After returning to academia at Imperial in 2005 after 20 years in oil and gas, I became involved in explaining to the public through television, radio and press interviews why the 2010 Deepwater Horizon disaster in the Gulf of Mexico happened and how BP and their partners were trying, unsuccessfully for a long time, to cap the well. I gave over 50 media interviews in the 87 days it took to stop the oil flowing into the Gulf, resulting in the largest oil spill of all time, with huge ecological and economic consequences. Then to my surprise in 2011 I was asked to chair the review of the UK Offshore Regulatory System to recommend changes to ensure that everything possible is done to ensure that such a disaster never occurs on the UK Continental Shelf. Amongst the recommendations was that safety (enforced by HSE) and environmental (enforced by DECC) regulation should be brought together into a unified body, which eventually occurred with the creation of the Oil and Gas Authority and the Offshore Safety Directive Regulator in 2015. So another unwelcome major accident led to further integration of safety and environmental regulation and strengthening of the ability of the regulators to hold the hazards creators to account.

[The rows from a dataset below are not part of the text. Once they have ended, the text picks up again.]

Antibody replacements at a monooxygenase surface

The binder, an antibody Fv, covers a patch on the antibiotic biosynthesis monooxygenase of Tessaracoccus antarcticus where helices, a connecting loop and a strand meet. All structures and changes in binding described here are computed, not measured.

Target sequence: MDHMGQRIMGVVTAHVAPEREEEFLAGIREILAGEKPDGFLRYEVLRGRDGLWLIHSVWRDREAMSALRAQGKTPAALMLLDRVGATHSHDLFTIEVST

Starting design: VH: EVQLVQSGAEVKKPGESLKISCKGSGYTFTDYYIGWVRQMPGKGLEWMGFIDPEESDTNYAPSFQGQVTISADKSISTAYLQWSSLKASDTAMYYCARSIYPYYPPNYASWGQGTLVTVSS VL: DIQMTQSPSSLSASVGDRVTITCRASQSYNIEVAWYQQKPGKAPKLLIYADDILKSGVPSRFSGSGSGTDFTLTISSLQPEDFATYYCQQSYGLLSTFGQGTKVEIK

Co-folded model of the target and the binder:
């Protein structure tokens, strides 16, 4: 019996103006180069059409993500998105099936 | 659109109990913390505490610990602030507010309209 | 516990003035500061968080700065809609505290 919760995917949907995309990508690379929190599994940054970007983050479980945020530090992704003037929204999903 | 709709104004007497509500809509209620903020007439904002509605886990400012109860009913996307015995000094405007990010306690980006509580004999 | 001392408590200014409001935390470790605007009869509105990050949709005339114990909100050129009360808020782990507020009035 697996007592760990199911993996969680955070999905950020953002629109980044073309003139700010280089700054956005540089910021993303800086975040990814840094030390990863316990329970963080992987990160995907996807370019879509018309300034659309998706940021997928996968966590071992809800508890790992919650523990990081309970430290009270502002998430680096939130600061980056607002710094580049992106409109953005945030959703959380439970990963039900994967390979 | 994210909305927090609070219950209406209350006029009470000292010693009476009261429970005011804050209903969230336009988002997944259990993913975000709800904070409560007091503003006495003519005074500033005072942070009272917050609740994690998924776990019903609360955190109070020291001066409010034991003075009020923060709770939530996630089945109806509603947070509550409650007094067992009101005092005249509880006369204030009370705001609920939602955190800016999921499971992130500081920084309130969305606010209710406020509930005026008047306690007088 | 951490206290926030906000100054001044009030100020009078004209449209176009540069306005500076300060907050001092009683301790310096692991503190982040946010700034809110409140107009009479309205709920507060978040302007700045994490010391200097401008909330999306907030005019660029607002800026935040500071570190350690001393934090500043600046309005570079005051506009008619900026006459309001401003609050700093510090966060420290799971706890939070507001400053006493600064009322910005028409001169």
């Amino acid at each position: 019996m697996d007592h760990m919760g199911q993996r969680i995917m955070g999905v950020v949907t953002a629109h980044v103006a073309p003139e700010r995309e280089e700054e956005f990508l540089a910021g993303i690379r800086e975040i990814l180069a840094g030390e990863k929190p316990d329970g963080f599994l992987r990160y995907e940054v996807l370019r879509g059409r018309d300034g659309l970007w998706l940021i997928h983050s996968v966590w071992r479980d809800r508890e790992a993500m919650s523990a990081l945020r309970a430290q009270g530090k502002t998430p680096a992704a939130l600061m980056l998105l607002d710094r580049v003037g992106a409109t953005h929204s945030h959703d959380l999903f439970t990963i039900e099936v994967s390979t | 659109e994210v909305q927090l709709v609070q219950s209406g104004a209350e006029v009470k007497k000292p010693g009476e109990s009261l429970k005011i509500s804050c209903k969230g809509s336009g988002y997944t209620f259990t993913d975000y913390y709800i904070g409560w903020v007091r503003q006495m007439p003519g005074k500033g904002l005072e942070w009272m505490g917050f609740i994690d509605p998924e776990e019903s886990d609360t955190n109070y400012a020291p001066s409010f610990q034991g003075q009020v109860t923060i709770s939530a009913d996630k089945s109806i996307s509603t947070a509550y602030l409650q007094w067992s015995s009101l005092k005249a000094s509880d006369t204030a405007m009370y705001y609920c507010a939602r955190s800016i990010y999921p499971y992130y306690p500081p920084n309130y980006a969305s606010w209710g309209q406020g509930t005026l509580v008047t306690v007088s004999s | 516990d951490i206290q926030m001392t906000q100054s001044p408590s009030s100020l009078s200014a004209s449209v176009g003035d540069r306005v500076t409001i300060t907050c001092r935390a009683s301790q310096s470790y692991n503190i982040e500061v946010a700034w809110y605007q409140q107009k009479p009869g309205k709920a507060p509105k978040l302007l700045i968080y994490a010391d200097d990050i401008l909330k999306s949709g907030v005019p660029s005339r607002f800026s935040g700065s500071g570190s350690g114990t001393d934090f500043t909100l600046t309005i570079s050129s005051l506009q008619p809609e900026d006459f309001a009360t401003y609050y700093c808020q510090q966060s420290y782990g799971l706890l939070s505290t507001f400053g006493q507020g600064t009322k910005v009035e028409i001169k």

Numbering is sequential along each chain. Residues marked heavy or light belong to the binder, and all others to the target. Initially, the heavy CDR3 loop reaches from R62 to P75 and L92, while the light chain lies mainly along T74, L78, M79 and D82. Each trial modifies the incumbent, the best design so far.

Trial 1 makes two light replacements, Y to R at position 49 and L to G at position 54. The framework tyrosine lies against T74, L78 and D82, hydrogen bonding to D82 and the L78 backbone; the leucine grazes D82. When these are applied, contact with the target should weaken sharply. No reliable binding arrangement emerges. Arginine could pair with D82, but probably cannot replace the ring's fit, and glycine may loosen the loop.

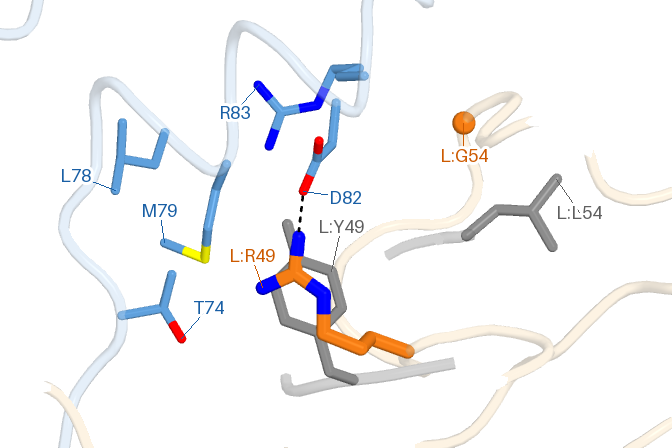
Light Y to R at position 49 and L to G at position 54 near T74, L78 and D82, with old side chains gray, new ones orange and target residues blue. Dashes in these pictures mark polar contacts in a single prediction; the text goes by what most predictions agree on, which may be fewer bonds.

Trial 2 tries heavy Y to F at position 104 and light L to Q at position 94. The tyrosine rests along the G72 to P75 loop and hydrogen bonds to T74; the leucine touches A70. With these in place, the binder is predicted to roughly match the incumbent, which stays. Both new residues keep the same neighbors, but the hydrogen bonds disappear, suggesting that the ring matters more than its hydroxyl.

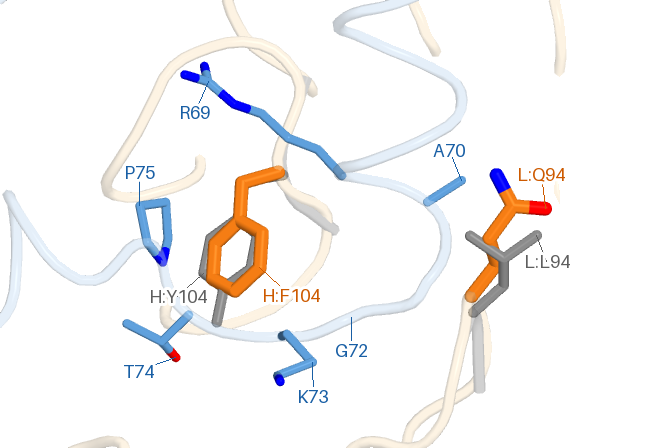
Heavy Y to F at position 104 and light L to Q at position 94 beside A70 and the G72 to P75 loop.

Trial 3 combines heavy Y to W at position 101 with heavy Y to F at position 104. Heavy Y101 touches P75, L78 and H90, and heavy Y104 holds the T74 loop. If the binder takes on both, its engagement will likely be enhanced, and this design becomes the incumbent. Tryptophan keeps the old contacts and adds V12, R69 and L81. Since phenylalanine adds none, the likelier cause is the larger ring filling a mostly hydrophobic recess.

So through lessons learned from these three accidents (and from other accidents and near-misses of course) the process safety regulatory regime in the Uk and in many parts of the world has been refined to make risk identification and mitigation implementation increasingly robust, with accidents rarer and of lower impact. Process safety is at the heart of chemical engineering’s DNA; we have come a long way with continuous learning and improvement – but every incident shows there is no room for complacency! We must continue to develop better learning processes into the future, with more cross-referenced data and AI bound to raise the process safety bar still further.